Epistemologi Bayânî, Burhânî, dan `Irfānî dalam Pemikiran Islam: Pendekatan Terpadu dalam Ijtihad Keagamaan
Epistemologi Bayânî, Burhânî, dan `Irfānî dalam Pemikiran Islam: Pendekatan Terpadu dalam Ijtihad Keagamaan
Oleh : Muhammad Taufiq Ulinuha (Wakil Sekretaris PW Pemuda Muhammadiyah Jawa Tengah; Wakil Ketua Kwartir Wilayah HW Jawa Tengah)

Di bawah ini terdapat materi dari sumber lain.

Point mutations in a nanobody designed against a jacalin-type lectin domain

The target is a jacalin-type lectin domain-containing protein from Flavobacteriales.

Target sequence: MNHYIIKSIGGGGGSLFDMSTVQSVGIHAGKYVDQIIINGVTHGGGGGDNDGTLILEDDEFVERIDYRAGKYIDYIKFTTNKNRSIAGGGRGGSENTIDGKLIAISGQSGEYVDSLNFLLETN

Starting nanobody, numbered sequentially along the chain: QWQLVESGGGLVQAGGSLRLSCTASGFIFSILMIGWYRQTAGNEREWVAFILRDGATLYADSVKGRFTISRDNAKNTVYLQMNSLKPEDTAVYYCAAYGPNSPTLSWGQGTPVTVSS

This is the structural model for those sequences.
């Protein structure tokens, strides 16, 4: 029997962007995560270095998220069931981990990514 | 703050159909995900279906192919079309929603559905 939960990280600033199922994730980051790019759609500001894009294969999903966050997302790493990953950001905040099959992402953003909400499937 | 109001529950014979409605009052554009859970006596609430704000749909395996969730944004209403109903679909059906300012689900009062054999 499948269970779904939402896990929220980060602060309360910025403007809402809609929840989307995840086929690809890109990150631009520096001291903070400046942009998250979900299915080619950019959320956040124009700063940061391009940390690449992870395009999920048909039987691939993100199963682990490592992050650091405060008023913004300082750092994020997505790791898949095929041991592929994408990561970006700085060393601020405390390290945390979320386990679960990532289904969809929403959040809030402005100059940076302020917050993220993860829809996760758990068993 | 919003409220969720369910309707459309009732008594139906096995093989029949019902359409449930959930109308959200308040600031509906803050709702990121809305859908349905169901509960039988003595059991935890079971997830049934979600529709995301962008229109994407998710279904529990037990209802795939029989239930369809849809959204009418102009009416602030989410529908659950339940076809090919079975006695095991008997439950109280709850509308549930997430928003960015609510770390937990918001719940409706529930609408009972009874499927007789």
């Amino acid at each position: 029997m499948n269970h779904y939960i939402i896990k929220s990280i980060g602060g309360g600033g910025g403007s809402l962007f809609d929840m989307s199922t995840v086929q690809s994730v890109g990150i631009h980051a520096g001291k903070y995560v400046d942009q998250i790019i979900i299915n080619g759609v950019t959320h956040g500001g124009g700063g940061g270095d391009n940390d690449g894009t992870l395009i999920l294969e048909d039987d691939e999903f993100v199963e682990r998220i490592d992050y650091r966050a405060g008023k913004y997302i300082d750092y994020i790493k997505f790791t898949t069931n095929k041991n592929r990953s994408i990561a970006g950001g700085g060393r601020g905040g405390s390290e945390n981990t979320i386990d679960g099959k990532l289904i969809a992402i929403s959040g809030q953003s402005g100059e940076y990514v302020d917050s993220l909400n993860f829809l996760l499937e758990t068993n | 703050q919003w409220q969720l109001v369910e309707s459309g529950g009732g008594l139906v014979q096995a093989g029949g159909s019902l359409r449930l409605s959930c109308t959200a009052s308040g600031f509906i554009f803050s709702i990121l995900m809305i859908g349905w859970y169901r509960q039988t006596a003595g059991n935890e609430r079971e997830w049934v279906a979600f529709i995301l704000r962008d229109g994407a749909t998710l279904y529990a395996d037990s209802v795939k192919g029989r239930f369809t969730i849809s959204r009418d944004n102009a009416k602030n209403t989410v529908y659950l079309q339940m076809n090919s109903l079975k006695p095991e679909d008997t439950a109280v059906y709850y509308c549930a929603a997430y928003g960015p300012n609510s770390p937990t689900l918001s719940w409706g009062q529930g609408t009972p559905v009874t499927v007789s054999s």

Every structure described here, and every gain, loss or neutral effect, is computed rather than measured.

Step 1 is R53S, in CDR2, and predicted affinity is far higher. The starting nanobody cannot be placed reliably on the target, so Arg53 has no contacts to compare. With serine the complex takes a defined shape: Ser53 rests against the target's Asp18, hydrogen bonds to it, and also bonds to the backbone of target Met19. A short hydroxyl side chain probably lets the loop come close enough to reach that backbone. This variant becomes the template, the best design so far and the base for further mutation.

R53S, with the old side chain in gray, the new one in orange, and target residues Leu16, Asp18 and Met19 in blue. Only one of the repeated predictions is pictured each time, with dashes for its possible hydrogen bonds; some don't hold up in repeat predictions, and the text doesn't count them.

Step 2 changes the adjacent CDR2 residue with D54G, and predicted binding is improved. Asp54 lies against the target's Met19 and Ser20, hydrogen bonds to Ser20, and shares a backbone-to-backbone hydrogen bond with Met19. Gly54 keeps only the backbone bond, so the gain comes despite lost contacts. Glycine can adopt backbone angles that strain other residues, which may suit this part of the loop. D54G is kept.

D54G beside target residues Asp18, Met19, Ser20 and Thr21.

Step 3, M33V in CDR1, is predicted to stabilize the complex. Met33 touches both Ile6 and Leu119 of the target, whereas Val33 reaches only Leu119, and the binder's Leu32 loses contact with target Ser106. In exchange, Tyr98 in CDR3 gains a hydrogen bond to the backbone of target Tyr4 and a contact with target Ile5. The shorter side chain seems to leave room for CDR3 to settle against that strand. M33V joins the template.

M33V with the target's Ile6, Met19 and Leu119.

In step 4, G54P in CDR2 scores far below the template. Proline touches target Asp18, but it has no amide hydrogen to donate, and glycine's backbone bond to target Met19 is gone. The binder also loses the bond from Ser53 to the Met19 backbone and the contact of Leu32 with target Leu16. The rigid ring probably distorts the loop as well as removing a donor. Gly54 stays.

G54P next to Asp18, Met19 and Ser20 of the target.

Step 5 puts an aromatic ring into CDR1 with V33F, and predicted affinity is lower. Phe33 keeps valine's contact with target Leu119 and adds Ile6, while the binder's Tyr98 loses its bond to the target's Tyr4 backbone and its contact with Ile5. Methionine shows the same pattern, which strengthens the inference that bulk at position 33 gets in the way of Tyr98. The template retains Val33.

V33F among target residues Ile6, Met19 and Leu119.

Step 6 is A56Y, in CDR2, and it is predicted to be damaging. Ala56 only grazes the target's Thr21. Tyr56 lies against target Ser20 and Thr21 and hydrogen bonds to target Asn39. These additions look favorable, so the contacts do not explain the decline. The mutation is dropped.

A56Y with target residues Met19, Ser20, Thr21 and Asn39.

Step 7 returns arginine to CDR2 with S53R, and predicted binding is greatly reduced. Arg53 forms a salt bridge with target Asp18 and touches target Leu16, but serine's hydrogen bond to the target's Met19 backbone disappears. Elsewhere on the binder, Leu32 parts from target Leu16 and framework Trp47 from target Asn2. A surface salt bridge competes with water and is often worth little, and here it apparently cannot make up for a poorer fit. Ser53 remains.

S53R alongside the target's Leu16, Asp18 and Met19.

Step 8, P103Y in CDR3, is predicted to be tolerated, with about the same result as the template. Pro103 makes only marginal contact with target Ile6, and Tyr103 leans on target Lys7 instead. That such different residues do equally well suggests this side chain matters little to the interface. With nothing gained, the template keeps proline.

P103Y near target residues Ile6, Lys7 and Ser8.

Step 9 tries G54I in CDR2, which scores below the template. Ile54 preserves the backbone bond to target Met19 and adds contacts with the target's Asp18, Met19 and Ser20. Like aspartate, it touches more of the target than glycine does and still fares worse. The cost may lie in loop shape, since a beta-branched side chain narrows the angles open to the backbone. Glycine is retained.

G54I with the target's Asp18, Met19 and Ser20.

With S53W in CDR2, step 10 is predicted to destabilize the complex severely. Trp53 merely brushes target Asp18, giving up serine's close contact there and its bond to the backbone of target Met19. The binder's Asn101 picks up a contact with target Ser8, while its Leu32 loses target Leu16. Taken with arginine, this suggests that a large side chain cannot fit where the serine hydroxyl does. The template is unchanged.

PWMJATENG.COM – Pemikiran Al-Jabiri mengenai epistemologi bayânî, burhânî, dan `irfānî pertama kali diperkenalkan dalam karyanya yang bertujuan untuk menghidupkan kembali peradaban Arab, yang tentu saja sangat berkaitan erat dengan pemikiran Islam pada umumnya. Menurut Al-Jabiri, epistemologi bayânî adalah corak pemikiran yang pertama kali muncul dalam khazanah intelektual Arab. Secara etimologis, istilah bayânî memiliki berbagai makna, antara lain kesinambungan (al-washl), keterpisahan (al-fashl), kejernihan (al-zhuhur wa al-wudhuh), dan kemampuan untuk menjelaskan atau membuat sesuatu menjadi jelas. Epistemologi ini memiliki akar sejarah yang panjang, di mana bangsa Arab sangat mengagungkan nilai kebahasaan, baik dalam sastra maupun balaghah. Secara singkat, metode bayânî berakar dari Al-Qur’an dan hadis.

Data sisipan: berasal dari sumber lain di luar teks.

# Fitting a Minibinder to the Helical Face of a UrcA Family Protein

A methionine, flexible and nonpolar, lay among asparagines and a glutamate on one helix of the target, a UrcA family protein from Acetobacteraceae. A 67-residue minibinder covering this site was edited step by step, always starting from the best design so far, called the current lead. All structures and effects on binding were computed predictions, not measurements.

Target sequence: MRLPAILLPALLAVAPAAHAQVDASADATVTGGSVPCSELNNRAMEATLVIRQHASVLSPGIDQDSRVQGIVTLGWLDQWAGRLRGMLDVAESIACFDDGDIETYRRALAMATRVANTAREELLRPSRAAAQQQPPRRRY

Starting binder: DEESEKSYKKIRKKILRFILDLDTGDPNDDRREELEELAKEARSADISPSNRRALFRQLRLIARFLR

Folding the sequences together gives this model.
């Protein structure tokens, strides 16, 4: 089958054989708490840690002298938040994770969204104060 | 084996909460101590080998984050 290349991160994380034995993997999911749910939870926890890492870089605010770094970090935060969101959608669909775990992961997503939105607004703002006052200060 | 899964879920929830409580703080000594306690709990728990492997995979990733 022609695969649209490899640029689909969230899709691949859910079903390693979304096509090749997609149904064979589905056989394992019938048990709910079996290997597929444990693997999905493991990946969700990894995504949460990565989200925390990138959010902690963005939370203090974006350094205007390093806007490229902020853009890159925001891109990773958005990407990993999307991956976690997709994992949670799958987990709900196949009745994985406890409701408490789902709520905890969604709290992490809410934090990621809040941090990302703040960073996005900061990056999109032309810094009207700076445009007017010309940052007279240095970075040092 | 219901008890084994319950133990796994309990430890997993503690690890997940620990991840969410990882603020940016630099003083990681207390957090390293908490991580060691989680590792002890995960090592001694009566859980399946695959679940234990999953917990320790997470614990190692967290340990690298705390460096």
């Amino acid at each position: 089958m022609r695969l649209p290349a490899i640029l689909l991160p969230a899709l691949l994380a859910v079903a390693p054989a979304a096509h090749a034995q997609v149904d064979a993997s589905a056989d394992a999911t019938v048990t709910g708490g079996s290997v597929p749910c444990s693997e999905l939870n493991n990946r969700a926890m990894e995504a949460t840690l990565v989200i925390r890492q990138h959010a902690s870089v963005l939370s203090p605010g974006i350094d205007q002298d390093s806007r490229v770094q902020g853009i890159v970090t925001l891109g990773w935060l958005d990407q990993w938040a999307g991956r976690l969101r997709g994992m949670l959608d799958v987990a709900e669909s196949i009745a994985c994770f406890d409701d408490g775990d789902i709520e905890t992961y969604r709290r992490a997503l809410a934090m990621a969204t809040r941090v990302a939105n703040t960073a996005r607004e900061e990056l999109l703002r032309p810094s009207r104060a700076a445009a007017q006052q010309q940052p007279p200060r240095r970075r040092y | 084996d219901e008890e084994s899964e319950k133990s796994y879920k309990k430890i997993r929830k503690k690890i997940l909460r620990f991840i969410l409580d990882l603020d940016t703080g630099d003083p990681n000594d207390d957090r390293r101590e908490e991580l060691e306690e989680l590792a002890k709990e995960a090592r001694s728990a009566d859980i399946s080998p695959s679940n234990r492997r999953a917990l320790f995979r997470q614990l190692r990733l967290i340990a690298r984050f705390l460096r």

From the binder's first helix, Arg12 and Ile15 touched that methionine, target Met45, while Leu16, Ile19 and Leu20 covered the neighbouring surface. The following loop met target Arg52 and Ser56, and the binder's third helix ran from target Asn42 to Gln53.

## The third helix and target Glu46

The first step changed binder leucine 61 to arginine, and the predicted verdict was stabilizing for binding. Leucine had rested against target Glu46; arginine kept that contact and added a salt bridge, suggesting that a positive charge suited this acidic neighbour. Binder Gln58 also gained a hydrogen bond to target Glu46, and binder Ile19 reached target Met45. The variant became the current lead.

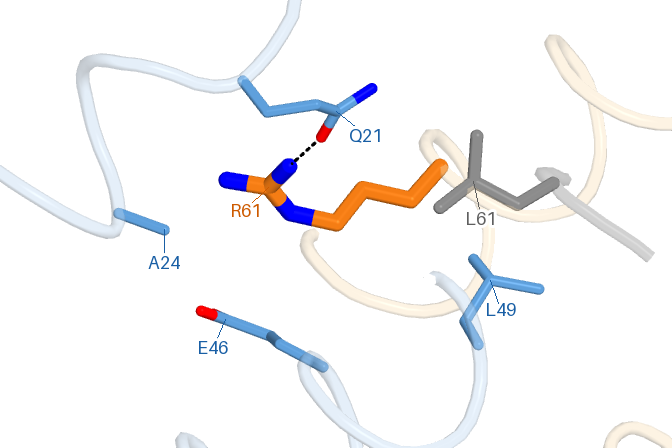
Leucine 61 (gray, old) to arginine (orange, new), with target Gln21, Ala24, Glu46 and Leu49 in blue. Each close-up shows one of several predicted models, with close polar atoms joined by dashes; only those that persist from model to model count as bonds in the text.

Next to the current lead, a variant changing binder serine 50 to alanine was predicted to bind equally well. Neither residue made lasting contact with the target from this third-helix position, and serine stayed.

Kronologi bayânî dimulai sejak masa Nabi Muhammad SAW, yang sering menjelaskan ayat-ayat yang sulit dipahami oleh para sahabat. Proses ini berlanjut, di mana para sahabat menafsirkan Al-Qur’an berdasarkan ketetapan yang mereka peroleh langsung dari Nabi Muhammad SAW, dan kemudian diteruskan kepada generasi Tabi`in dan seterusnya hingga saat ini.

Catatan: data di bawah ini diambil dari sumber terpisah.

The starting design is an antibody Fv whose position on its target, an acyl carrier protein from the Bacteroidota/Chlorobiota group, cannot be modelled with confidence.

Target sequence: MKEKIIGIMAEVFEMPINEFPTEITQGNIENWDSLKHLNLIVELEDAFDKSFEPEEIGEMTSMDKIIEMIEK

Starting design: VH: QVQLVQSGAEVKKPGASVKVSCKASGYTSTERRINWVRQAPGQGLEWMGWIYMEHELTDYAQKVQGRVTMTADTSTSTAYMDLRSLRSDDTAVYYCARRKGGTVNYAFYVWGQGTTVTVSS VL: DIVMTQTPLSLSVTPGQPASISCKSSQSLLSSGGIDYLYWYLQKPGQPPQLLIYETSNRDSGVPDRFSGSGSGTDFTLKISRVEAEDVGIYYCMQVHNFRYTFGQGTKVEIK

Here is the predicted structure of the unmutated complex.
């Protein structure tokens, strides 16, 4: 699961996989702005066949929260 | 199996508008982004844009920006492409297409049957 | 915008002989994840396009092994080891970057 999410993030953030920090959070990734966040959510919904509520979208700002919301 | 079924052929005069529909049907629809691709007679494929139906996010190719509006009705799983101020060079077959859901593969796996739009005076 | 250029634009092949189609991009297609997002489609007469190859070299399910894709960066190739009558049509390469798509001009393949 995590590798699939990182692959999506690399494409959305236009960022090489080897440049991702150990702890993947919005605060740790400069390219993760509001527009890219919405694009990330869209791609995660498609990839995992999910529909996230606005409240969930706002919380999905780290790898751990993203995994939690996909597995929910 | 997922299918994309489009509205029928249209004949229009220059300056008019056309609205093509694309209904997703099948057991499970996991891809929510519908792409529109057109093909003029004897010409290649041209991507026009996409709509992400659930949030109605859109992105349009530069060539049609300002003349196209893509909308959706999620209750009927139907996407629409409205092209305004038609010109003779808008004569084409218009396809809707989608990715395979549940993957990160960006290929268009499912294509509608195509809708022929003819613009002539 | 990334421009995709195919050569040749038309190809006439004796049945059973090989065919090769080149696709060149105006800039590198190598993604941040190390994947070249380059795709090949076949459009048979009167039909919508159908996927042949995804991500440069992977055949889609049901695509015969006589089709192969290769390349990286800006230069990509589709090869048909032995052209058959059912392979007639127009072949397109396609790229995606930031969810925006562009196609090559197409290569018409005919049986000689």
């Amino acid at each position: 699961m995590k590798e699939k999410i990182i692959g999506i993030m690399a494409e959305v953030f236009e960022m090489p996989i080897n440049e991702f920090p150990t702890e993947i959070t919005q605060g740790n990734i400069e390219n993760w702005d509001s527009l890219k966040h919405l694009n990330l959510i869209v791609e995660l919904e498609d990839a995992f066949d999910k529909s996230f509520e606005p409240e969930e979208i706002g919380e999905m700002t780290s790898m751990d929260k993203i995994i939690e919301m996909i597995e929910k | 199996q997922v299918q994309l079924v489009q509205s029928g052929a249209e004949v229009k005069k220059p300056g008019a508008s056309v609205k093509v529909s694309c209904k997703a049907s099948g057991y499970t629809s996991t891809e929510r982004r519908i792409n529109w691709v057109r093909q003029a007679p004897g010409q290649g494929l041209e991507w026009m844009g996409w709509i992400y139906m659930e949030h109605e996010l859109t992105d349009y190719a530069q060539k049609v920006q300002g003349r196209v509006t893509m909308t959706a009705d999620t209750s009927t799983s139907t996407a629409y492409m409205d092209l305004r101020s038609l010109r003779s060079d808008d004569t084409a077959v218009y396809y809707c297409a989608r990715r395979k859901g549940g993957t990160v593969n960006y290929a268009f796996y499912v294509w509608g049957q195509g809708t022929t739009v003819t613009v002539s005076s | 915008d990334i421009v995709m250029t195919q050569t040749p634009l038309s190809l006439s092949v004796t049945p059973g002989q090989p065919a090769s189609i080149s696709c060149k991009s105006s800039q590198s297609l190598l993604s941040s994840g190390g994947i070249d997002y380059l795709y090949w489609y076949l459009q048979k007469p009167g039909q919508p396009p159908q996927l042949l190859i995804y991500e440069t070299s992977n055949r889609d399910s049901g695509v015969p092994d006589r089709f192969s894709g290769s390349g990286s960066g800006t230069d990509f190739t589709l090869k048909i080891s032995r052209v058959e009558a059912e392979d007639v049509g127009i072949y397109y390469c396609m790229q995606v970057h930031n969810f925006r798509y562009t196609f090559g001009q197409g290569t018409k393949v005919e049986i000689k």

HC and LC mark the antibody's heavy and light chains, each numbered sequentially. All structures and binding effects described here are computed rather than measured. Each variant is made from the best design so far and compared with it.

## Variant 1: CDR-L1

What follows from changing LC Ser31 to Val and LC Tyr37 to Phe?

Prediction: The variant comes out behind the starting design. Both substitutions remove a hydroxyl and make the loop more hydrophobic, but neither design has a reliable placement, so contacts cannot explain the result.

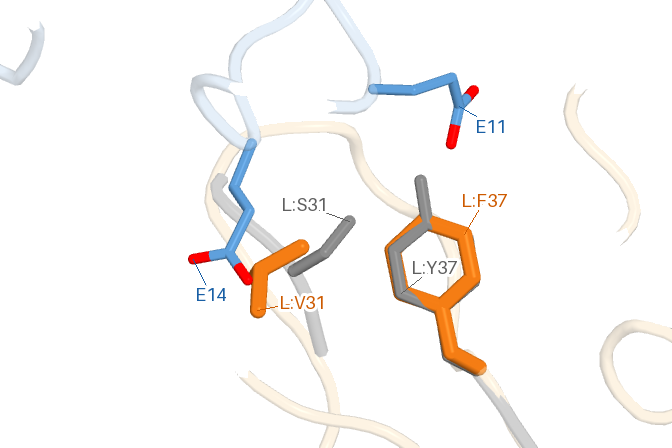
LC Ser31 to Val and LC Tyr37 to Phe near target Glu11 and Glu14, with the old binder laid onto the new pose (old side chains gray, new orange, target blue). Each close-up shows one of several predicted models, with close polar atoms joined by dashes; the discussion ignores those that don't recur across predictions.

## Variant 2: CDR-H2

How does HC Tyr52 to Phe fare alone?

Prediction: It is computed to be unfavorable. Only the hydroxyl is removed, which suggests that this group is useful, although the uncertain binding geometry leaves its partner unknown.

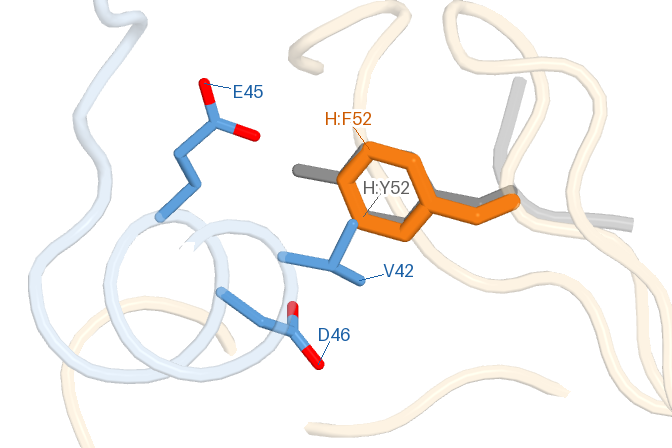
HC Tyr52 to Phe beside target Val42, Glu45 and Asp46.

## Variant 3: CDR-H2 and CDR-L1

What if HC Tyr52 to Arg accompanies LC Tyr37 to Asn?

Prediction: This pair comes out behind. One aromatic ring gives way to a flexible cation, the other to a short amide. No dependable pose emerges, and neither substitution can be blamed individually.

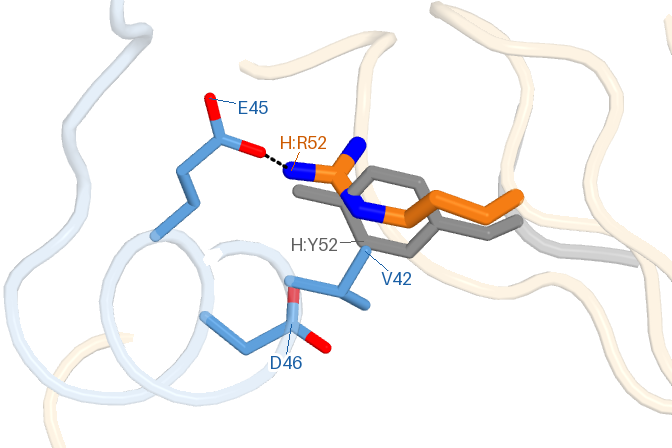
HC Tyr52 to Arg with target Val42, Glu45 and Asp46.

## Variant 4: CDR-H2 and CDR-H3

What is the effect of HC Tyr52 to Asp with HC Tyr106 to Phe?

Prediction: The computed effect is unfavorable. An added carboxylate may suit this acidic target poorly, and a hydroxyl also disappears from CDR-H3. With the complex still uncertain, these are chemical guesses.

Secara teknis, pendekatan bayânî dalam pemikiran Islam tercermin dalam kajian-kajian seperti ushul fiqh, tafsir, hadis, ilmu Al-Qur’an, ilmu hadis, nahwu, sharaf, balaghah, dan kaidah-kaidah fiqh. Epistemologi bayânî digunakan oleh para ahli fiqh dan teologi untuk memahami dan menganalisis teks-teks keagamaan guna menemukan makna yang terkandung dalam lafaz serta untuk istinbâth hukum dari Al-Qur’an dan hadis.
Metode bayânî merupakan penggabungan antara metode fiqh yang dikembangkan oleh Imam Al-Syafi`i dan metode retorika Al-Jahiz, yang sangat dominan dalam tradisi fikih dan kalam. Namun, menurut Amin Abdullah, sebagaimana dijelaskan oleh Wira Hadi Kusuma, metode ini memiliki kelemahan dalam kajian Islamic Studies, terutama ketika dihadapkan dengan penganut agama yang berbeda dan kultur sosial yang beragam.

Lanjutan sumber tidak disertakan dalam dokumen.